Would this function be O(n^2log_2(n))?

Question

So I am given a function like 65536 n² + 128 n log₂n

and the only way that this would be O(n² log₂n) is if

C = 65664, n0 = 2 for all n ≥ 2 since

C1 = 65536 n1 = 2 when 65536 ≤ C1*n² and
C2 = 128 n2 = 1 when 128 ≤ C2*n

but the number I've chosen for the constant seems a bit to high, is there a way to check this?

Answer 1

O(65536 n² + 128 n log₂n) is the same as O(n² + n log₂n) since you can ignore multiplicative constants. O(n² + n log₂n) is equal to O(n²) since n² grows faster than n log₂n.

Also, by the way, the base of logarithms doesn't matter in Big-O analysis. All logarithms grow at the same rate. After all, log₂n = log n / log 2, and multiplicative constants can be factored out. You can simply say log n instead of log₂n.

Caveat: Technically, it is actually a true statement to say that 65536 n² + 128 n log₂n ∈ O(n² log₂n) because Big-O gives an upper bound, but not a strict one. O(n²) is a lower upper bound, if that makes sense.

That said, you should not have come up with O(n² log₂n). That was merely the result of accidentally turning an addition into a multiplication.

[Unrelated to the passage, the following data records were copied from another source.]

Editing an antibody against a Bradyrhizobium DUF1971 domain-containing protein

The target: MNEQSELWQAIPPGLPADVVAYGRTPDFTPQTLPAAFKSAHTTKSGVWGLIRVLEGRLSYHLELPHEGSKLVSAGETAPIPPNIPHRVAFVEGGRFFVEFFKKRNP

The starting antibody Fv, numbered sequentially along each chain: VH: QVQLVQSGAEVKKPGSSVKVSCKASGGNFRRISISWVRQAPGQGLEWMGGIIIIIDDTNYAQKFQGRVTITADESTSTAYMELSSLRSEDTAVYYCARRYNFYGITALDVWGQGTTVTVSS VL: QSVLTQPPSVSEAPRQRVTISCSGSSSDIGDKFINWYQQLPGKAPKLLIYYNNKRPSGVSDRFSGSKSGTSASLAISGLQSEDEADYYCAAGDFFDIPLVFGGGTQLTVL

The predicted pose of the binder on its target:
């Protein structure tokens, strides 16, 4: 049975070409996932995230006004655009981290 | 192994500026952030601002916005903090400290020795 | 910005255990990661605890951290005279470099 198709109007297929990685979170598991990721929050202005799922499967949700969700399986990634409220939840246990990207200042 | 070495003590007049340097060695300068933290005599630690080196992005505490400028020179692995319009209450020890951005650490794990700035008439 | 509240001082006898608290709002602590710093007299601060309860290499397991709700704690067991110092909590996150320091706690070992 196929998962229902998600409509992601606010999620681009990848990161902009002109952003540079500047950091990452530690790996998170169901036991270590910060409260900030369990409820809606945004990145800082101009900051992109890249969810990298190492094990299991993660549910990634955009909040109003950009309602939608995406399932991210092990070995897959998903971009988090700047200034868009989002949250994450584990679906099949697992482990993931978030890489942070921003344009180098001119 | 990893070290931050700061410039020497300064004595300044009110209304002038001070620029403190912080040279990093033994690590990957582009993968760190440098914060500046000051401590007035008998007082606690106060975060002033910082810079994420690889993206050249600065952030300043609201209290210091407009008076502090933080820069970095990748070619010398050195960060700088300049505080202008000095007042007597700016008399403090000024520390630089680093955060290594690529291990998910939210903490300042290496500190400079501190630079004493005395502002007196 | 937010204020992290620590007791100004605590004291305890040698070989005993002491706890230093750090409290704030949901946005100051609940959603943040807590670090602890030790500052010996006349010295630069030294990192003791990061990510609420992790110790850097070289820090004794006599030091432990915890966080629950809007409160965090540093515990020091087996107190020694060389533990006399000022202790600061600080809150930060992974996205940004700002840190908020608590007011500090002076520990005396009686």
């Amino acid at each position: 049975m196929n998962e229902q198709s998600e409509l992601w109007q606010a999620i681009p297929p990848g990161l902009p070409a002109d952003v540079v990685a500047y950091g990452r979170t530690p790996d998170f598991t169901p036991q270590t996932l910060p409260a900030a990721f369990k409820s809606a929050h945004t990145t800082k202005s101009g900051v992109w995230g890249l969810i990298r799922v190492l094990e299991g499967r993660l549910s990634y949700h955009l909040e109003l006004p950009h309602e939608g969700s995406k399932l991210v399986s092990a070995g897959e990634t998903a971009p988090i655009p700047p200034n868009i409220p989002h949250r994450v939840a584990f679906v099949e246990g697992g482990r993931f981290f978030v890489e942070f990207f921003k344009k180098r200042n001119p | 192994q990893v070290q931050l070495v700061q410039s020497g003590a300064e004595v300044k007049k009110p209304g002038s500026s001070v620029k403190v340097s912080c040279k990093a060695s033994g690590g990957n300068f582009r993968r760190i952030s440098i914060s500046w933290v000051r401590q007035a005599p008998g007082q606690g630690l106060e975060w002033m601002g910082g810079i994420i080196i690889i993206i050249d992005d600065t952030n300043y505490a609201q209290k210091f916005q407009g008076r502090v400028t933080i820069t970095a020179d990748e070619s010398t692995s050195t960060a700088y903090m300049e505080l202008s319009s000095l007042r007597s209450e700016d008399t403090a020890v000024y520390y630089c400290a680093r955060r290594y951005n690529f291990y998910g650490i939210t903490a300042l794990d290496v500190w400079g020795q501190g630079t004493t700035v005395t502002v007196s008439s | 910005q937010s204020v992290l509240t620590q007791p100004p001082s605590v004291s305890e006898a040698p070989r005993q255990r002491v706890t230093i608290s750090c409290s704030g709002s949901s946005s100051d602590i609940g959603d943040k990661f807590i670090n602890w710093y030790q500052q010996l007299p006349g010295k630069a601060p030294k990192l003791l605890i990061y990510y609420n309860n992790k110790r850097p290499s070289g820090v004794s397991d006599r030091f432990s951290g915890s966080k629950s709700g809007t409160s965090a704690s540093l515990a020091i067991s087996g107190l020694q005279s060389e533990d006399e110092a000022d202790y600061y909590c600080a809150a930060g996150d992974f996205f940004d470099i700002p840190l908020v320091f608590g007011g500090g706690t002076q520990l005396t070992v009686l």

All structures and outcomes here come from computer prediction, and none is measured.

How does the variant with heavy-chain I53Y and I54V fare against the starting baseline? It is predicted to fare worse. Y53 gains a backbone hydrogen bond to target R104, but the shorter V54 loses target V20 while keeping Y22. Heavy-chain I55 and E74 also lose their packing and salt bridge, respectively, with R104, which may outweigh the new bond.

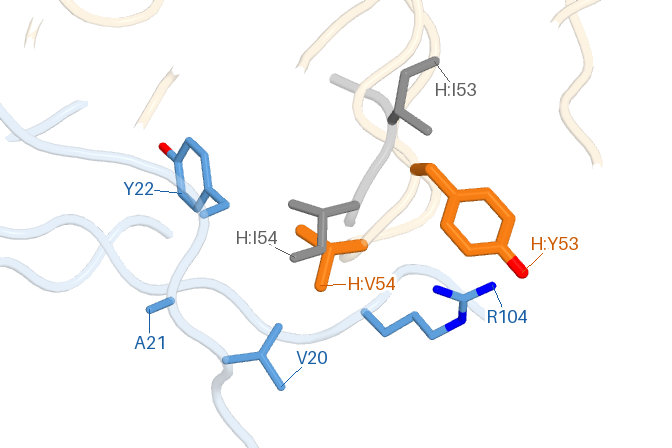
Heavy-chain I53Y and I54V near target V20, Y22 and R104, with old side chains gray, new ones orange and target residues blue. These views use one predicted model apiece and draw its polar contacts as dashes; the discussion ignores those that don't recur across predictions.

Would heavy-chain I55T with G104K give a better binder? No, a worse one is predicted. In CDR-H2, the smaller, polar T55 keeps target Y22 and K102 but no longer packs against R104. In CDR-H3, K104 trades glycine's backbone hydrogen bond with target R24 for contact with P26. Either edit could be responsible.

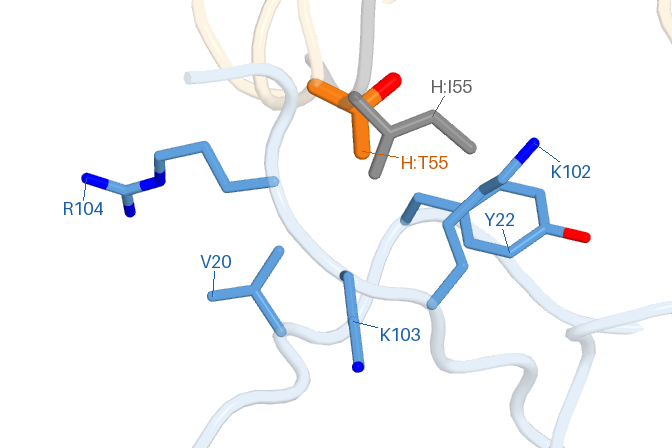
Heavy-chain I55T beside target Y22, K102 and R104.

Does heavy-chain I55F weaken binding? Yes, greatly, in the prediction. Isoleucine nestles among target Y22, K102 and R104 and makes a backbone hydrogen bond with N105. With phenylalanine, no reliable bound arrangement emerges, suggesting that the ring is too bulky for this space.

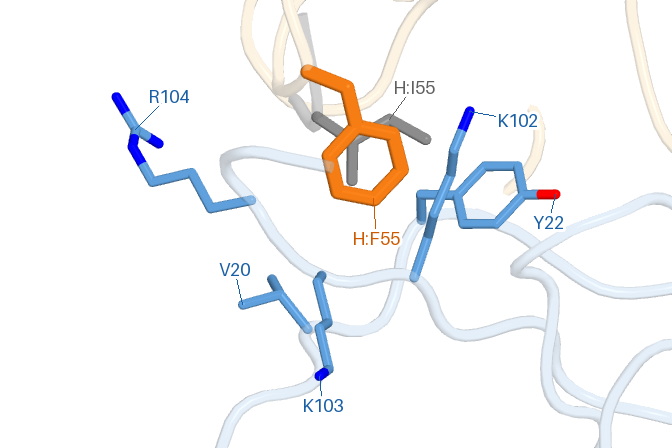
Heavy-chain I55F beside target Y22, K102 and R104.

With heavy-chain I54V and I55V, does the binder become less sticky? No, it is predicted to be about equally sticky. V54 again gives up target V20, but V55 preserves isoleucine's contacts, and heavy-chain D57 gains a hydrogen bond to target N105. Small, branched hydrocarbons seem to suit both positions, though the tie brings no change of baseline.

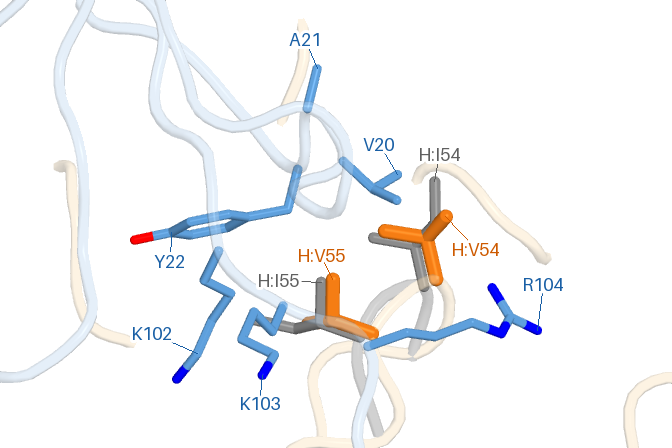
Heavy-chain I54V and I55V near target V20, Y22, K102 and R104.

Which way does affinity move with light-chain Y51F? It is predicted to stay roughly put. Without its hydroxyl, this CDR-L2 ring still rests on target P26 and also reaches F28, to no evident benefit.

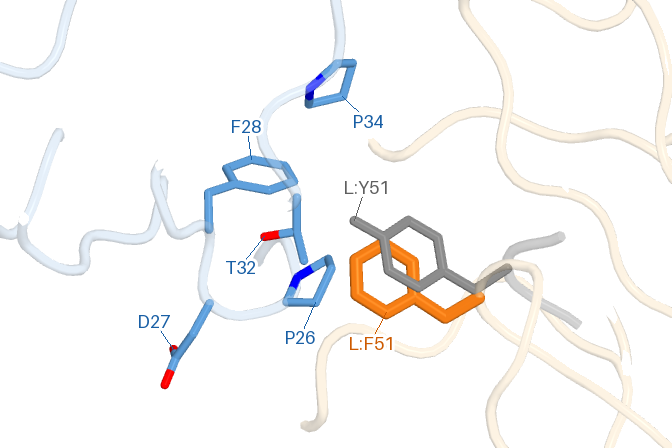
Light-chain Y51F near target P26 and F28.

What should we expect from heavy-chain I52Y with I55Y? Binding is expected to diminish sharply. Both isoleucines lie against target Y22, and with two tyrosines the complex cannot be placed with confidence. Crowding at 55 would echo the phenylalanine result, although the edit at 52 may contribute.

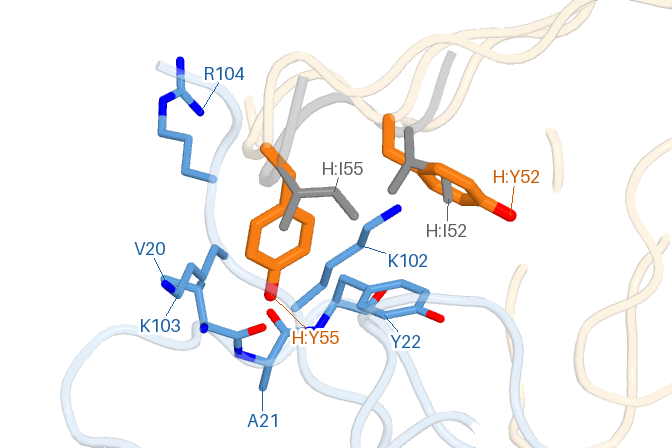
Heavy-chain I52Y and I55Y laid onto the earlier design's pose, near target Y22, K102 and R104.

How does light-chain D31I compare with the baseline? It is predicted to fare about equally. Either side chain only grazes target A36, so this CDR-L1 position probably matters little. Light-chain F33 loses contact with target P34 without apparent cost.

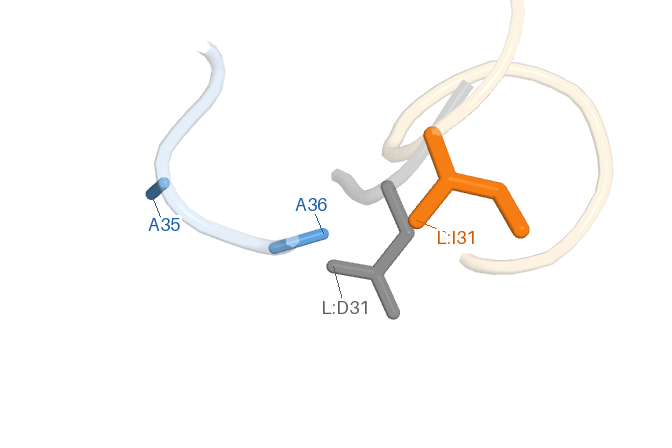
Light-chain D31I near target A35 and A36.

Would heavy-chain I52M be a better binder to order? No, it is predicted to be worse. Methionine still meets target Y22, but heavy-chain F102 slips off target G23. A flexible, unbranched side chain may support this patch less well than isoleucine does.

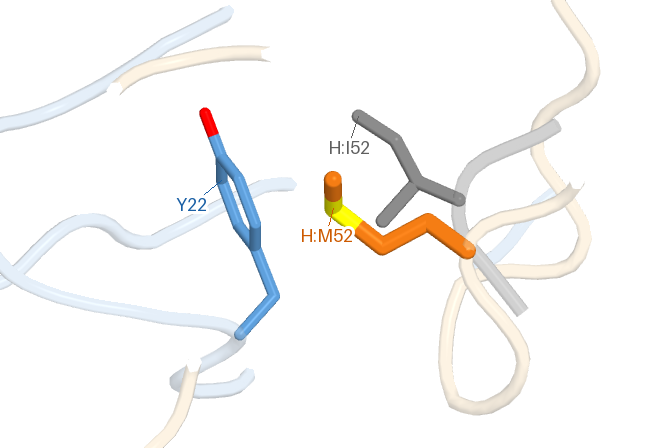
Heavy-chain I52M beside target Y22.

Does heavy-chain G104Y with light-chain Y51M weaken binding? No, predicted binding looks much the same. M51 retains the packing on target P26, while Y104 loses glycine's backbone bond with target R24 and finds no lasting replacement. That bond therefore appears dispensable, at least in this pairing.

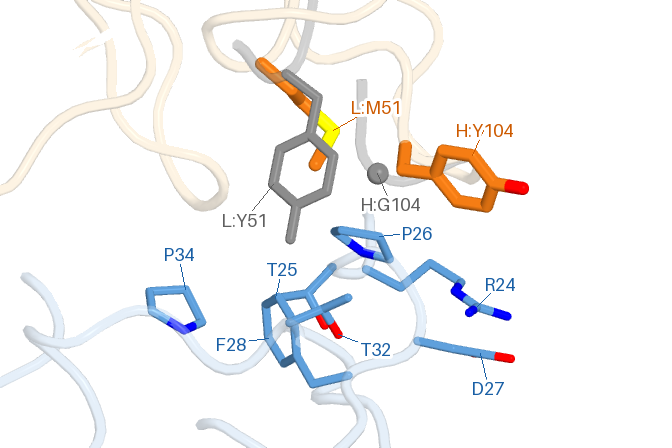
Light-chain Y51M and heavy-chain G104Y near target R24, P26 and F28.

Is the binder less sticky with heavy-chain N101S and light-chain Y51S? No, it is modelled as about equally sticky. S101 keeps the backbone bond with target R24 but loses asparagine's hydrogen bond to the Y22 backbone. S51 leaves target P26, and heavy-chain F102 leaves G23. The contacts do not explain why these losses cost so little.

As a rule of thumb, if you have multiple things added together inside a Big-O formula, you just have to figure out which one of them grows the fastest and then discard the others.

Answer 2

let's simplify the equation here since the constants don't really matter:

n² + n log₂n

since n² > n log₂n as n approches infinity

the Big-O is O(n²) as n² is the upper bound.